[DATA EXTRACTS Boundary: Start]

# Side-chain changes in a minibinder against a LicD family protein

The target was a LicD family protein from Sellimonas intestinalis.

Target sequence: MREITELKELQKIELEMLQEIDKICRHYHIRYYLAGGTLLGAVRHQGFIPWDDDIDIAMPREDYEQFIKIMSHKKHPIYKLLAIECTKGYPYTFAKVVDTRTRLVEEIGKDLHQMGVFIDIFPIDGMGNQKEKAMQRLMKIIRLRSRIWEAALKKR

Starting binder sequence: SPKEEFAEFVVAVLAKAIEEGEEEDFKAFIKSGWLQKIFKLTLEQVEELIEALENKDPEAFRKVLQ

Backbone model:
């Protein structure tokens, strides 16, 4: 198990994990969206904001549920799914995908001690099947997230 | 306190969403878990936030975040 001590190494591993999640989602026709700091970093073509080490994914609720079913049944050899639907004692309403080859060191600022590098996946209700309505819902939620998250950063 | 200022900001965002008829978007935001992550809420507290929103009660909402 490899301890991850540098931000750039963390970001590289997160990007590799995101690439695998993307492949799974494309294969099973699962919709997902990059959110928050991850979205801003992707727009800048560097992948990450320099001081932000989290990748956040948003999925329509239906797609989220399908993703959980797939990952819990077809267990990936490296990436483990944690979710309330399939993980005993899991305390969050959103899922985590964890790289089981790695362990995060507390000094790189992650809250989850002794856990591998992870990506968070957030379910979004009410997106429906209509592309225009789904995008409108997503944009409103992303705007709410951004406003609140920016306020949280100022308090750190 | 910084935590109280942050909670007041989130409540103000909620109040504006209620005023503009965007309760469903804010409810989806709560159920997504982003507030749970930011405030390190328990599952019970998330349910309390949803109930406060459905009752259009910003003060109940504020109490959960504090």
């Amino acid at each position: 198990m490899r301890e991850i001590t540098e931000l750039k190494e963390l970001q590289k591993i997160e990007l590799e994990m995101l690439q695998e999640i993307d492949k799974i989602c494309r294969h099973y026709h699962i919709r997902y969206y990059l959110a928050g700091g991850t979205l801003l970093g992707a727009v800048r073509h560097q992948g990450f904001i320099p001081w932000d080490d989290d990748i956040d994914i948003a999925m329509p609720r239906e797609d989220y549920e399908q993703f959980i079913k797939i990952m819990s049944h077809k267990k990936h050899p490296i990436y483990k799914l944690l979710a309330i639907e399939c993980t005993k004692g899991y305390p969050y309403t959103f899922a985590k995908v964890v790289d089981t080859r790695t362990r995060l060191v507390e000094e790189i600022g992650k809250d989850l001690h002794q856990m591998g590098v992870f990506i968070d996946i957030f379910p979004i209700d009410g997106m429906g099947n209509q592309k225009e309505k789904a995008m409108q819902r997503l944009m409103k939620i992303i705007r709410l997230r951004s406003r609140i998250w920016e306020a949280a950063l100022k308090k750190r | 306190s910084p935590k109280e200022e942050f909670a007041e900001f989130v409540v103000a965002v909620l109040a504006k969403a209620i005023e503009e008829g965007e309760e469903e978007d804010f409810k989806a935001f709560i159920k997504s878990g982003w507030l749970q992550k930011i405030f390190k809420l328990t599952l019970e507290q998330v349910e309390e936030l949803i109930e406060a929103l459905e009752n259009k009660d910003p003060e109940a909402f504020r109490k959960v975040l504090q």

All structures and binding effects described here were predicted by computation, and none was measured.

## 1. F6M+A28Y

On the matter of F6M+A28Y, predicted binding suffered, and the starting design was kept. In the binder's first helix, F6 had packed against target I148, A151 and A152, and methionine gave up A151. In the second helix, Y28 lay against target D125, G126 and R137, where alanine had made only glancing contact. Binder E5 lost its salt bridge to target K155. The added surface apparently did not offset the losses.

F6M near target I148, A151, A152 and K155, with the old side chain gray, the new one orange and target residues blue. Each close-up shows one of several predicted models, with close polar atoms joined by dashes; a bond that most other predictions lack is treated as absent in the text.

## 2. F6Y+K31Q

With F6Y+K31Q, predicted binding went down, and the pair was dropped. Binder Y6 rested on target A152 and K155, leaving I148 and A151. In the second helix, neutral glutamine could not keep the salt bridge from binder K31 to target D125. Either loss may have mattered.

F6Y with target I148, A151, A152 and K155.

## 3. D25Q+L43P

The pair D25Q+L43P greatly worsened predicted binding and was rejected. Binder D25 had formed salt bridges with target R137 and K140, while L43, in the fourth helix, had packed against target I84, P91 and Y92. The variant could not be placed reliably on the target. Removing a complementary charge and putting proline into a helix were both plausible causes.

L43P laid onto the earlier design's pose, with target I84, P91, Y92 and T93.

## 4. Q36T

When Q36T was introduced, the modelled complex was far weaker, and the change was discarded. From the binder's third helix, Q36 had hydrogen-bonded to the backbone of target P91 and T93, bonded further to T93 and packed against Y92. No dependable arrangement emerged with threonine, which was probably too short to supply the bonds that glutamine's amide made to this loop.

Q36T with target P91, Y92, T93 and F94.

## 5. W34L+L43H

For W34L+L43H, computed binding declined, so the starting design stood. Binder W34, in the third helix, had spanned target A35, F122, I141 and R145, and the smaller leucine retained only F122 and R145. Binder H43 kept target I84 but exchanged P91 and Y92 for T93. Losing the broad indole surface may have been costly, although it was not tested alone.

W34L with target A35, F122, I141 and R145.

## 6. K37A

[DATA EXTRACTS Boundary: End]

#### PROBLEM TO WORK ON
Restate the listing word for word.

#### SOLUTION TO THIS EXERCISE
# Side-chain changes in a minibinder against a LicD family protein

The target was a LicD family protein from Sellimonas intestinalis.

Target sequence: MREITELKELQKIELEMLQEIDKICRHYHIRYYLAGGTLLGAVRHQGFIPWDDDIDIAMPREDYEQFIKIMSHKKHPIYKLLAIECTKGYPYTFAKVVDTRTRLVEEIGKDLHQMGVFIDIFPIDGMGNQKEKAMQRLMKIIRLRSRIWEAALKKR

Starting binder sequence: SPKEEFAEFVVAVLAKAIEEGEEEDFKAFIKSGWLQKIFKLTLEQVEELIEALENKDPEAFRKVLQ

Backbone model:
């Protein structure tokens, strides 16, 4: 198990994990969206904001549920799914995908001690099947997230 | 306190969403878990936030975040 001590190494591993999640989602026709700091970093073509080490994914609720079913049944050899639907004692309403080859060191600022590098996946209700309505819902939620998250950063 | 200022900001965002008829978007935001992550809420507290929103009660909402 490899301890991850540098931000750039963390970001590289997160990007590799995101690439695998993307492949799974494309294969099973699962919709997902990059959110928050991850979205801003992707727009800048560097992948990450320099001081932000989290990748956040948003999925329509239906797609989220399908993703959980797939990952819990077809267990990936490296990436483990944690979710309330399939993980005993899991305390969050959103899922985590964890790289089981790695362990995060507390000094790189992650809250989850002794856990591998992870990506968070957030379910979004009410997106429906209509592309225009789904995008409108997503944009409103992303705007709410951004406003609140920016306020949280100022308090750190 | 910084935590109280942050909670007041989130409540103000909620109040504006209620005023503009965007309760469903804010409810989806709560159920997504982003507030749970930011405030390190328990599952019970998330349910309390949803109930406060459905009752259009910003003060109940504020109490959960504090």
């Amino acid at each position: 198990m490899r301890e991850i001590t540098e931000l750039k190494e963390l970001q590289k591993i997160e990007l590799e994990m995101l690439q695998e999640i993307d492949k799974i989602c494309r294969h099973y026709h699962i919709r997902y969206y990059l959110a928050g700091g991850t979205l801003l970093g992707a727009v800048r073509h560097q992948g990450f904001i320099p001081w932000d080490d989290d990748i956040d994914i948003a999925m329509p609720r239906e797609d989220y549920e399908q993703f959980i079913k797939i990952m819990s049944h077809k267990k990936h050899p490296i990436y483990k799914l944690l979710a309330i639907e399939c993980t005993k004692g899991y305390p969050y309403t959103f899922a985590k995908v964890v790289d089981t080859r790695t362990r995060l060191v507390e000094e790189i600022g992650k809250d989850l001690h002794q856990m591998g590098v992870f990506i968070d996946i957030f379910p979004i209700d009410g997106m429906g099947n209509q592309k225009e309505k789904a995008m409108q819902r997503l944009m409103k939620i992303i705007r709410l997230r951004s406003r609140i998250w920016e306020a949280a950063l100022k308090k750190r | 306190s910084p935590k109280e200022e942050f909670a007041e900001f989130v409540v103000a965002v909620l109040a504006k969403a209620i005023e503009e008829g965007e309760e469903e978007d804010f409810k989806a935001f709560i159920k997504s878990g982003w507030l749970q992550k930011i405030f390190k809420l328990t599952l019970e507290q998330v349910e309390e936030l949803i109930e406060a929103l459905e009752n259009k009660d910003p003060e109940a909402f504020r109490k959960v975040l504090q």

All structures and binding effects described here were predicted by computation, and none was measured.

## 1. F6M+A28Y

On the matter of F6M+A28Y, predicted binding suffered, and the starting design was kept. In the binder's first helix, F6 had packed against target I148, A151 and A152, and methionine gave up A151. In the second helix, Y28 lay against target D125, G126 and R137, where alanine had made only glancing contact. Binder E5 lost its salt bridge to target K155. The added surface apparently did not offset the losses.

F6M near target I148, A151, A152 and K155, with the old side chain gray, the new one orange and target residues blue. Each close-up shows one of several predicted models, with close polar atoms joined by dashes; a bond that most other predictions lack is treated as absent in the text.

## 2. F6Y+K31Q

With F6Y+K31Q, predicted binding went down, and the pair was dropped. Binder Y6 rested on target A152 and K155, leaving I148 and A151. In the second helix, neutral glutamine could not keep the salt bridge from binder K31 to target D125. Either loss may have mattered.

F6Y with target I148, A151, A152 and K155.

## 3. D25Q+L43P

The pair D25Q+L43P greatly worsened predicted binding and was rejected. Binder D25 had formed salt bridges with target R137 and K140, while L43, in the fourth helix, had packed against target I84, P91 and Y92. The variant could not be placed reliably on the target. Removing a complementary charge and putting proline into a helix were both plausible causes.

L43P laid onto the earlier design's pose, with target I84, P91, Y92 and T93.

## 4. Q36T

When Q36T was introduced, the modelled complex was far weaker, and the change was discarded. From the binder's third helix, Q36 had hydrogen-bonded to the backbone of target P91 and T93, bonded further to T93 and packed against Y92. No dependable arrangement emerged with threonine, which was probably too short to supply the bonds that glutamine's amide made to this loop.

Q36T with target P91, Y92, T93 and F94.

## 5. W34L+L43H

For W34L+L43H, computed binding declined, so the starting design stood. Binder W34, in the third helix, had spanned target A35, F122, I141 and R145, and the smaller leucine retained only F122 and R145. Binder H43 kept target I84 but exchanged P91 and Y92 for T93. Losing the broad indole surface may have been costly, although it was not tested alone.

W34L with target A35, F122, I141 and R145.

## 6. K37A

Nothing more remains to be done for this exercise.